## [EXERCISE REQUIREMENTS]
From the material below, retype exactly the lines that begin at the line with "Binder Phe106 lies" and end after the line with "## Mutant 10"; pictures stay out of the copy.

## [SUPPLIED INFORMATION]
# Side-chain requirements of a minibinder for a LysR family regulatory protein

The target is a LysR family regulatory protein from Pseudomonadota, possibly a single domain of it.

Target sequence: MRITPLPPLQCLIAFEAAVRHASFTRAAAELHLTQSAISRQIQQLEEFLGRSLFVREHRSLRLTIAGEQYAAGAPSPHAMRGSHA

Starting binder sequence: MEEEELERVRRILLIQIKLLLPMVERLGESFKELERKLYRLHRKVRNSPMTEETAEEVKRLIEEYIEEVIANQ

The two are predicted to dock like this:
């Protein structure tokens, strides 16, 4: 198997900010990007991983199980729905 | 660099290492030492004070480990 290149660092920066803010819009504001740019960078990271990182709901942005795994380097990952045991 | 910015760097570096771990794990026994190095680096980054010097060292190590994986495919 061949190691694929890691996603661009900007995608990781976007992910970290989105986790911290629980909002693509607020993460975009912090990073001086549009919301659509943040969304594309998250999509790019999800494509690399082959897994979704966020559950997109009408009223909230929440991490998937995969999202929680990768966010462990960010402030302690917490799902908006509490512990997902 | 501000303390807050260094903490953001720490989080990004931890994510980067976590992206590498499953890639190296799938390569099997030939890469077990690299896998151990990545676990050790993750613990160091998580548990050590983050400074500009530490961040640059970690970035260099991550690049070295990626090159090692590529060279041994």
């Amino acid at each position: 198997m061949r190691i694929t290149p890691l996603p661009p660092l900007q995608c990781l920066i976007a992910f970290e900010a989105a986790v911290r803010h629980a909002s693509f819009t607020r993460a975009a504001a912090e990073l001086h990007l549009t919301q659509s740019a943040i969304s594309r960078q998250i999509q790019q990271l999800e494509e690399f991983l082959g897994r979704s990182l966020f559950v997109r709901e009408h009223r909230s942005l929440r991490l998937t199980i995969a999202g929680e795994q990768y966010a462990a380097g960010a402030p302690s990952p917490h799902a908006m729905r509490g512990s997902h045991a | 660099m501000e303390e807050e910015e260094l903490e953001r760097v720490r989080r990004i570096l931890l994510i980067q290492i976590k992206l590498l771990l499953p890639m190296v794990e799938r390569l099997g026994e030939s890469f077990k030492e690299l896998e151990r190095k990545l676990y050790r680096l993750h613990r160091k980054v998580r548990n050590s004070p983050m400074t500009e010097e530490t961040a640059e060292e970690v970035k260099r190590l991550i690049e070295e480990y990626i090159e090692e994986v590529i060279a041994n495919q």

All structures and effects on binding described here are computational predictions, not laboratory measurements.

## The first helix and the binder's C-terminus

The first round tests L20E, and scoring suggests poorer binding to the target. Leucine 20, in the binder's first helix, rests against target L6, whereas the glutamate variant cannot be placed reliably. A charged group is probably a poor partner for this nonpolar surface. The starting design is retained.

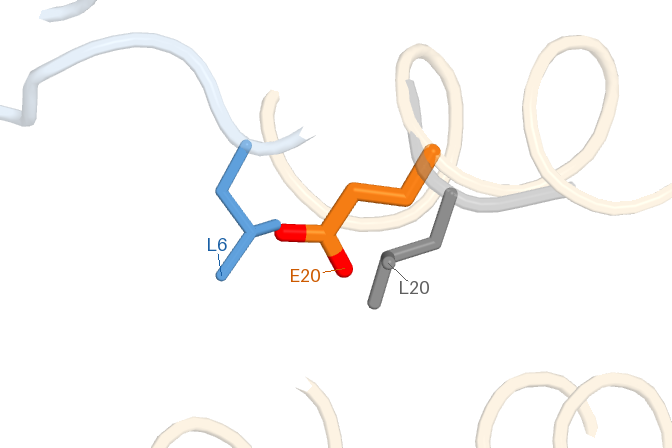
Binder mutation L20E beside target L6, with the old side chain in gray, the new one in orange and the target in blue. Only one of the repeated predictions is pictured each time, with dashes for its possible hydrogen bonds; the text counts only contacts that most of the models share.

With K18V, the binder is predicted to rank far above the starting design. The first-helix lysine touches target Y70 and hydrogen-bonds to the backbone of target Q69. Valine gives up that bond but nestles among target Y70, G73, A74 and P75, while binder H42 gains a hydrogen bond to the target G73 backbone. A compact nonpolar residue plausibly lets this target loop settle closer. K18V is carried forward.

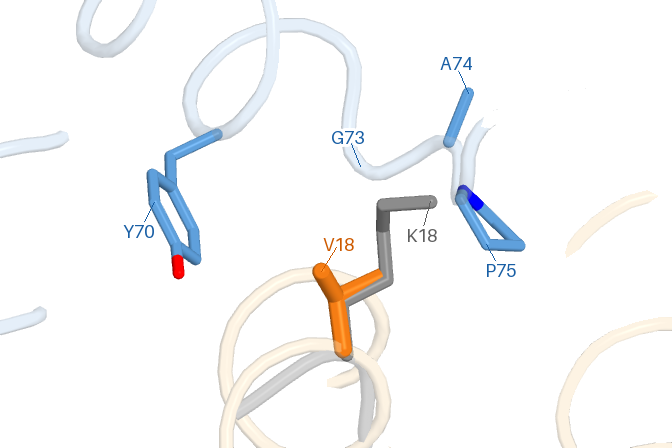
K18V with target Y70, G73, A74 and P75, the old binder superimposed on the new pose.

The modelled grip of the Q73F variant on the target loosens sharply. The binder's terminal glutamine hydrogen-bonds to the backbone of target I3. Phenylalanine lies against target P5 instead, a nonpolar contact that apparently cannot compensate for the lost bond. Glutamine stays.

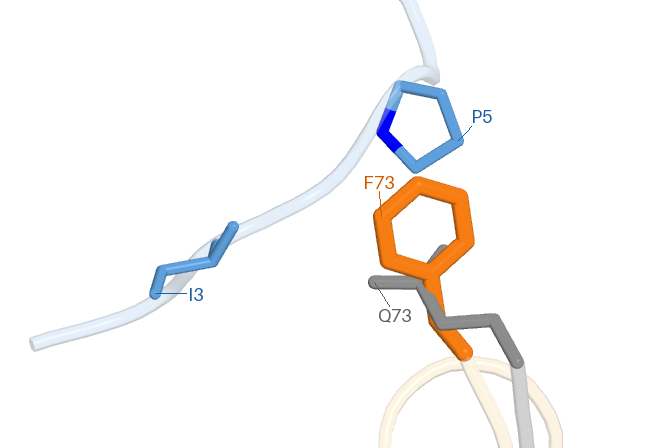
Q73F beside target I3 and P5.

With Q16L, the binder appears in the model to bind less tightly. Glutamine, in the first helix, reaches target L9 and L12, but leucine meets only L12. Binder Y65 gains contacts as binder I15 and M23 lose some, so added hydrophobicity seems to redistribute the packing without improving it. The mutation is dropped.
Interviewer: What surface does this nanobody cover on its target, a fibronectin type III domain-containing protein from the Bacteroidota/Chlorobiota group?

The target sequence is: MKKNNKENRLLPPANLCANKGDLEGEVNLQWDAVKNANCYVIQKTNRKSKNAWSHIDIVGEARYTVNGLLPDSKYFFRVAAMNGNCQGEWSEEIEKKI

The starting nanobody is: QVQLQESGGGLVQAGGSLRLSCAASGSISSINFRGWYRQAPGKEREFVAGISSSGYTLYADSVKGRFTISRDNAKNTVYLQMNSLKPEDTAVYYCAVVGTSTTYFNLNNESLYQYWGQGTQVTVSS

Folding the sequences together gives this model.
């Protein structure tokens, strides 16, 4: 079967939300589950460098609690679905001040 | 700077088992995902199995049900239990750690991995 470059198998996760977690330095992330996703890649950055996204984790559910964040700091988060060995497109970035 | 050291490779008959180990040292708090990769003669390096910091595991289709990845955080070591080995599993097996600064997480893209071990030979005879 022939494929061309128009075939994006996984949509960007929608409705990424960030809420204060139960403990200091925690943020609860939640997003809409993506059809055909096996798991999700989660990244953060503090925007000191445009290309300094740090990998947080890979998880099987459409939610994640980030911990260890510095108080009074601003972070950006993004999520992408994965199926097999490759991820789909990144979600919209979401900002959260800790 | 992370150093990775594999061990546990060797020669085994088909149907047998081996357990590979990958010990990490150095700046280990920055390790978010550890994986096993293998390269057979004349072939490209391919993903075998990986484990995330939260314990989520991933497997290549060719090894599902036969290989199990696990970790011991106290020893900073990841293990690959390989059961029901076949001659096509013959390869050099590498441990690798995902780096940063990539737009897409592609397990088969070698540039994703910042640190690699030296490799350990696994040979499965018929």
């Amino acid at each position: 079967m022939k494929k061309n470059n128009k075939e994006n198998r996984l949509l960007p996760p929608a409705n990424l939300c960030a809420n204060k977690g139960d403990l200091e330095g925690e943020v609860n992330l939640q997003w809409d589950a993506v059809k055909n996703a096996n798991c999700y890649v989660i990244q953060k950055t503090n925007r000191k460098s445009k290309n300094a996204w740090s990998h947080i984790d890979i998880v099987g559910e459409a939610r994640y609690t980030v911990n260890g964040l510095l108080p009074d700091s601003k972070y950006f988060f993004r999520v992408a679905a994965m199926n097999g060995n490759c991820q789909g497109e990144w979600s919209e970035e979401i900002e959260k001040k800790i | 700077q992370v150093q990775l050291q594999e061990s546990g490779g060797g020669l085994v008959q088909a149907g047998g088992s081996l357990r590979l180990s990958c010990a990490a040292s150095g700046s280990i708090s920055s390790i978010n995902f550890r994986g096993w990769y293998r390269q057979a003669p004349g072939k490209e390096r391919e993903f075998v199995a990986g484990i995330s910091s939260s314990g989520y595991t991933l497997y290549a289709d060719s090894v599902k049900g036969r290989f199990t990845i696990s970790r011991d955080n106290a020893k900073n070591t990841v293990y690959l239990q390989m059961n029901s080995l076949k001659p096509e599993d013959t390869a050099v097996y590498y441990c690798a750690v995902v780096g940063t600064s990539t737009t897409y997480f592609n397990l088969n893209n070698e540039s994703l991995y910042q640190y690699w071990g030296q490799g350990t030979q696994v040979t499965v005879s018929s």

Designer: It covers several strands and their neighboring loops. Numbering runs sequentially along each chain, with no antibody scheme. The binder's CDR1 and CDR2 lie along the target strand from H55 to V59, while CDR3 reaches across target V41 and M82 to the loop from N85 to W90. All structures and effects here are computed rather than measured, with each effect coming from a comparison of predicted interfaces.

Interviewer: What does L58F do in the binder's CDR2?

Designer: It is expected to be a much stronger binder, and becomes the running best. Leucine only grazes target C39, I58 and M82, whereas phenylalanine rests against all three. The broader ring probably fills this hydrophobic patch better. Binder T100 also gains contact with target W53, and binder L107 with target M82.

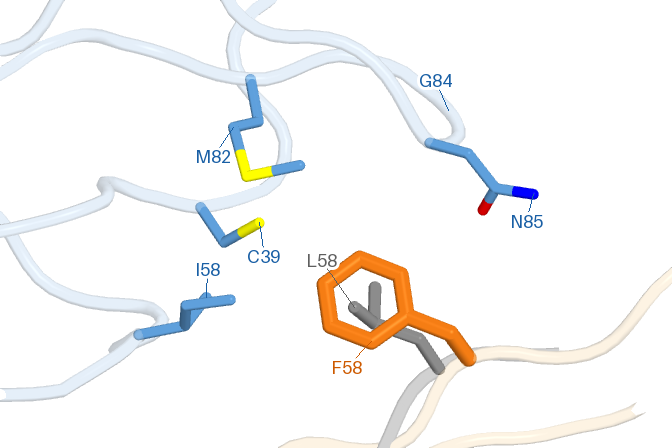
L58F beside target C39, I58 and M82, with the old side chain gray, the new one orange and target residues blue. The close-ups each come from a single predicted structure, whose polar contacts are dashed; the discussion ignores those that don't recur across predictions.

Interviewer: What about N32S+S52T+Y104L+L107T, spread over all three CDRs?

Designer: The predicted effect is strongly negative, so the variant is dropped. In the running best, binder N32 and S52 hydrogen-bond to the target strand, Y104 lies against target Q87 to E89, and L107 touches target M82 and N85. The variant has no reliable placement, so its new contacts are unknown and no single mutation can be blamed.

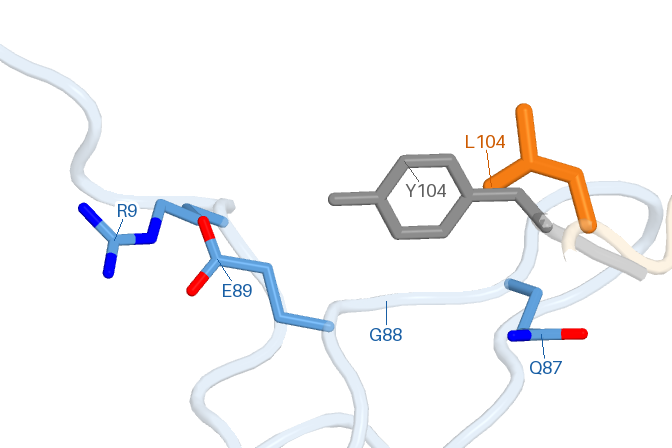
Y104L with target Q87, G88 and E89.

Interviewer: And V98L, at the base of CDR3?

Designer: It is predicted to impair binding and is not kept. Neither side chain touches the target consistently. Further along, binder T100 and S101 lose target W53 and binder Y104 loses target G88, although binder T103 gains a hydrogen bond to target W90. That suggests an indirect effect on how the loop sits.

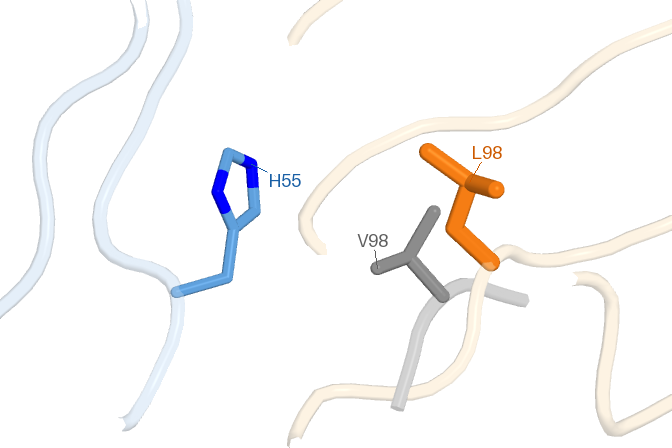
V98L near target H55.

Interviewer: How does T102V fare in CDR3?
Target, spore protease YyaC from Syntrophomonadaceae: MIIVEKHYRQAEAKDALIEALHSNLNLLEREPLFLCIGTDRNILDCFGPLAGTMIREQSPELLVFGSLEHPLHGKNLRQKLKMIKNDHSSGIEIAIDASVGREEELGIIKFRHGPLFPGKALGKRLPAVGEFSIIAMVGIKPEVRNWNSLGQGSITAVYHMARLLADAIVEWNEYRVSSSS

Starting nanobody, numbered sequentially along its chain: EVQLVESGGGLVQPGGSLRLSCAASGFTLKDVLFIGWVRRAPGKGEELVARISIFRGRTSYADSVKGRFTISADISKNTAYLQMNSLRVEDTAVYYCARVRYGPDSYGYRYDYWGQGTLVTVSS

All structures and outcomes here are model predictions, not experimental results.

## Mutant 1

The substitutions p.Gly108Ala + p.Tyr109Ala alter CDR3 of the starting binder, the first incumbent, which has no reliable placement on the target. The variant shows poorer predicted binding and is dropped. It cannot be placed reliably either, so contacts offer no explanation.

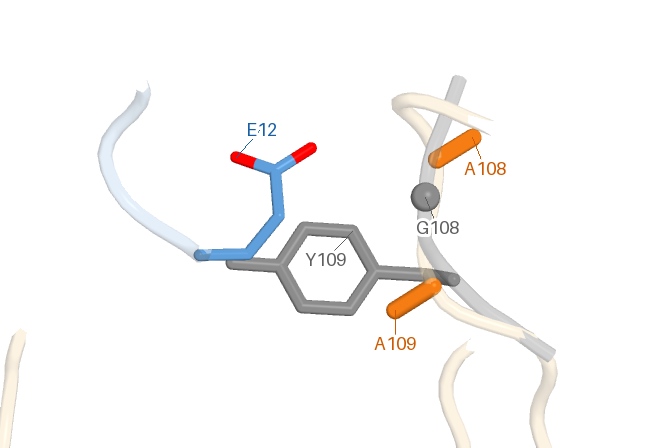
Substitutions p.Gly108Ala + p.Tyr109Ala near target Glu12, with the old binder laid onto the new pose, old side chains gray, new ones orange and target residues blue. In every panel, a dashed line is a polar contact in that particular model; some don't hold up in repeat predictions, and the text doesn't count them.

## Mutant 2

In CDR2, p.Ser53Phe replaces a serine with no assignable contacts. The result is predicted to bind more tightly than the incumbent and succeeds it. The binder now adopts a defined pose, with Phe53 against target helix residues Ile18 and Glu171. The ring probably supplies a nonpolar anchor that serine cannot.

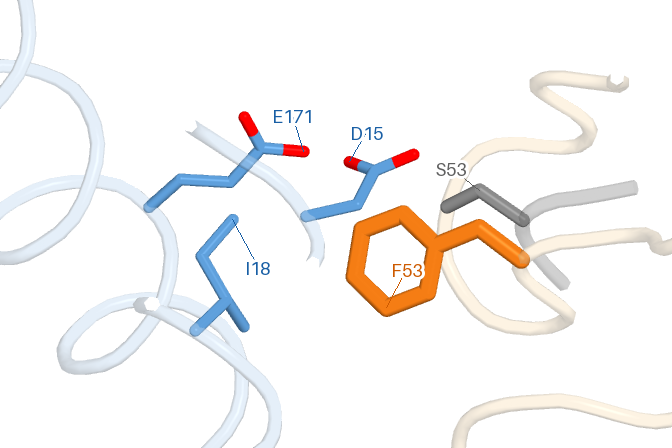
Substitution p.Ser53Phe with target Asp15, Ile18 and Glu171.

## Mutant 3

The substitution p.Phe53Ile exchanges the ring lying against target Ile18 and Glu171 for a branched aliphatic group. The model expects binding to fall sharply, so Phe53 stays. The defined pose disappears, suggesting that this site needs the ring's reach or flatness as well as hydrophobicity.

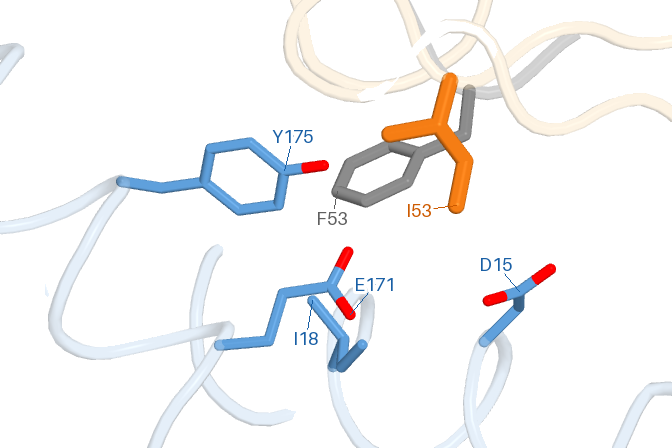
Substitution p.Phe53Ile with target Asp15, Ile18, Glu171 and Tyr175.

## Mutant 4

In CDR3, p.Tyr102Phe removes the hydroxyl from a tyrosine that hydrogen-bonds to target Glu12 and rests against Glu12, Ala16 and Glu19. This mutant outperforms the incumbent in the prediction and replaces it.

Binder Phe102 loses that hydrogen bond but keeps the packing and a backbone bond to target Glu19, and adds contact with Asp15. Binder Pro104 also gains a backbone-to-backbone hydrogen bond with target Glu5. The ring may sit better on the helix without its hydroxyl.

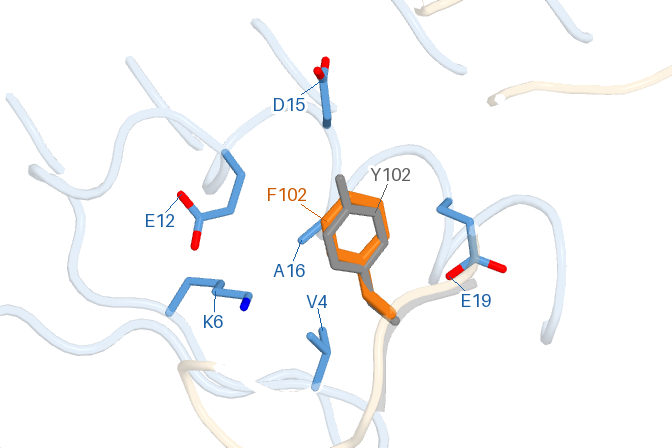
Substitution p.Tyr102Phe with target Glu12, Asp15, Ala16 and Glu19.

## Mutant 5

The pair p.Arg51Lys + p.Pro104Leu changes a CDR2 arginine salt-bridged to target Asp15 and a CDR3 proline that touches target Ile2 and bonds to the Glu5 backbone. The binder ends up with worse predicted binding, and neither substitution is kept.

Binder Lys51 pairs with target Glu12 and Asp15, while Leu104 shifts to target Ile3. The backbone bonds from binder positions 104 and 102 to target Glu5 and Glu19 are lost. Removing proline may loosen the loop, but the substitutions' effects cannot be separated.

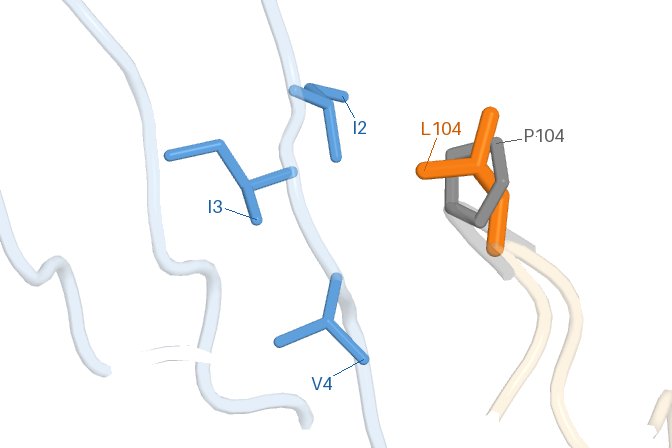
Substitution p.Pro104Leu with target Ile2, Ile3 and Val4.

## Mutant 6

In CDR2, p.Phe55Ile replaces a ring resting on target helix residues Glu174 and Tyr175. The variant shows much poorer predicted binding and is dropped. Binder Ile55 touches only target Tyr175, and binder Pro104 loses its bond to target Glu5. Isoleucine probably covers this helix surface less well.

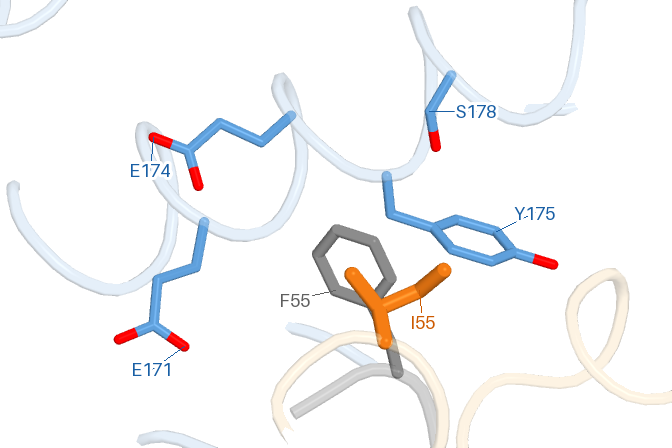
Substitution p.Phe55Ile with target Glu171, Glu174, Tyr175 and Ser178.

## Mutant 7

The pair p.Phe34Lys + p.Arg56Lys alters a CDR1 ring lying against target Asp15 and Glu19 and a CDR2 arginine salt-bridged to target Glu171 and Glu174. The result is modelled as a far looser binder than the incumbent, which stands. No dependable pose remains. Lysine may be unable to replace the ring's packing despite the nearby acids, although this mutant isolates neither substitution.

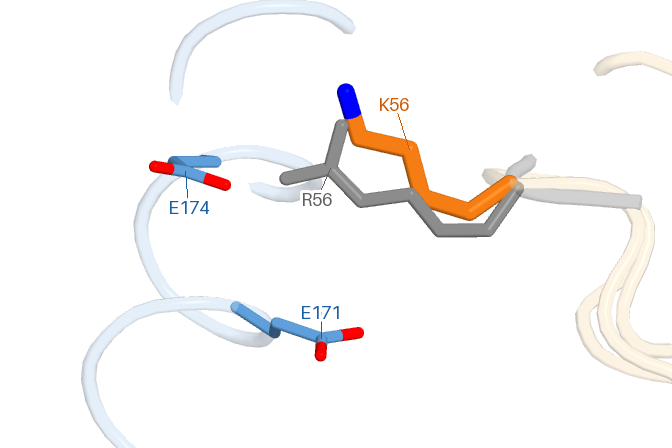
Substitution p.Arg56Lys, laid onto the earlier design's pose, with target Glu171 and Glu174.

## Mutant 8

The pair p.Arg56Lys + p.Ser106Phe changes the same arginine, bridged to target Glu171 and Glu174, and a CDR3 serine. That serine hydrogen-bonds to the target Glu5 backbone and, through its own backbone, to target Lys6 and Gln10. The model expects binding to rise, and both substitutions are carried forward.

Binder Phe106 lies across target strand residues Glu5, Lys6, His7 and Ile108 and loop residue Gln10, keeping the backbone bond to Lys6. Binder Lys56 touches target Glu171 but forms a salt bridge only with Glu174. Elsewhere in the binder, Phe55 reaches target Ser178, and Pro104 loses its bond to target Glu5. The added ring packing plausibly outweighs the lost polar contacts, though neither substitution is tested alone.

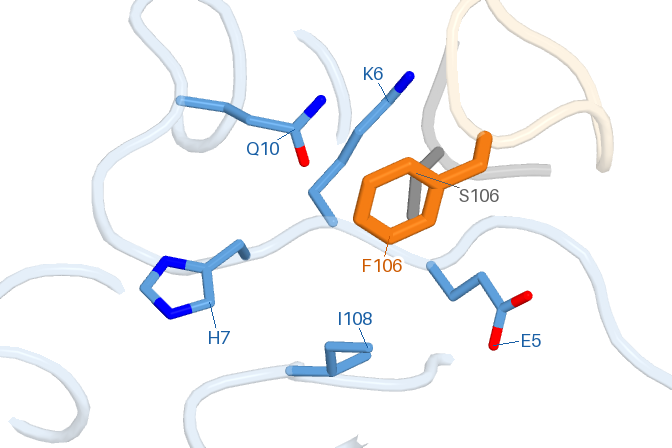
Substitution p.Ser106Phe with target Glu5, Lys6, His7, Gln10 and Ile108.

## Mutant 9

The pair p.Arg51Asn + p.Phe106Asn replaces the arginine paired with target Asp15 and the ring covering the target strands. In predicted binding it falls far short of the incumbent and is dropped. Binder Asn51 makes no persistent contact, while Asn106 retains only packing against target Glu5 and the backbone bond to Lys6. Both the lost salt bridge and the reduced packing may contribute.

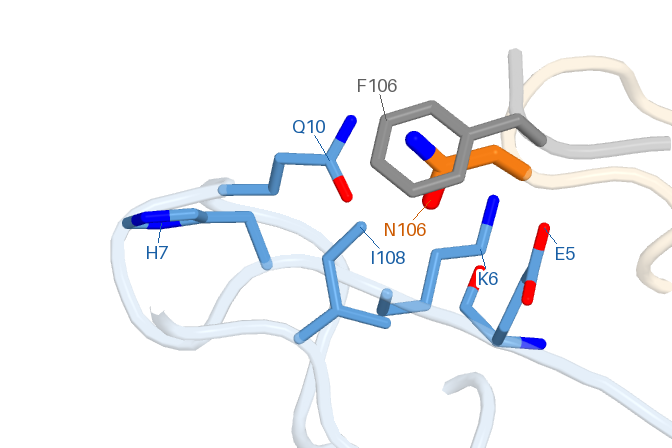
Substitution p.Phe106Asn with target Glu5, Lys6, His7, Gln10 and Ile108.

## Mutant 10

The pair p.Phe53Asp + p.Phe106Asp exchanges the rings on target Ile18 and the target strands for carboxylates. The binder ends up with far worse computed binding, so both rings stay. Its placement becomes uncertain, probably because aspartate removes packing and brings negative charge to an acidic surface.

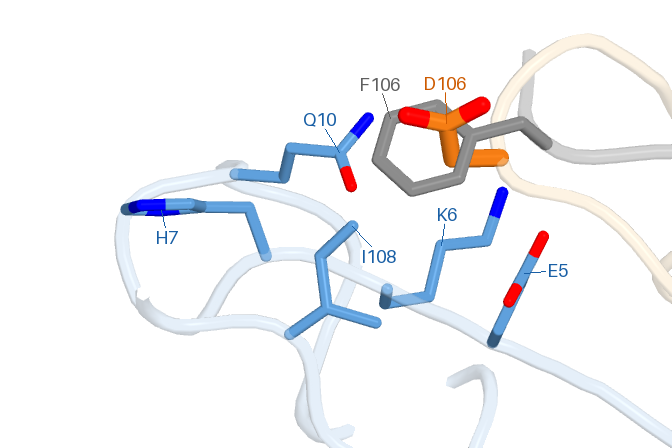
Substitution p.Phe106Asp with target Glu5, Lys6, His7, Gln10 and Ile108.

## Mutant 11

## [ANSWER SECTION]
Binder Phe106 lies across target strand residues Glu5, Lys6, His7 and Ile108 and loop residue Gln10, keeping the backbone bond to Lys6. Binder Lys56 touches target Glu171 but forms a salt bridge only with Glu174. Elsewhere in the binder, Phe55 reaches target Ser178, and Pro104 loses its bond to target Glu5. The added ring packing plausibly outweighs the lost polar contacts, though neither substitution is tested alone.

Substitution p.Ser106Phe with target Glu5, Lys6, His7, Gln10 and Ile108.

## Mutant 9

The pair p.Arg51Asn + p.Phe106Asn replaces the arginine paired with target Asp15 and the ring covering the target strands. In predicted binding it falls far short of the incumbent and is dropped. Binder Asn51 makes no persistent contact, while Asn106 retains only packing against target Glu5 and the backbone bond to Lys6. Both the lost salt bridge and the reduced packing may contribute.

Substitution p.Phe106Asn with target Glu5, Lys6, His7, Gln10 and Ile108.

## Mutant 10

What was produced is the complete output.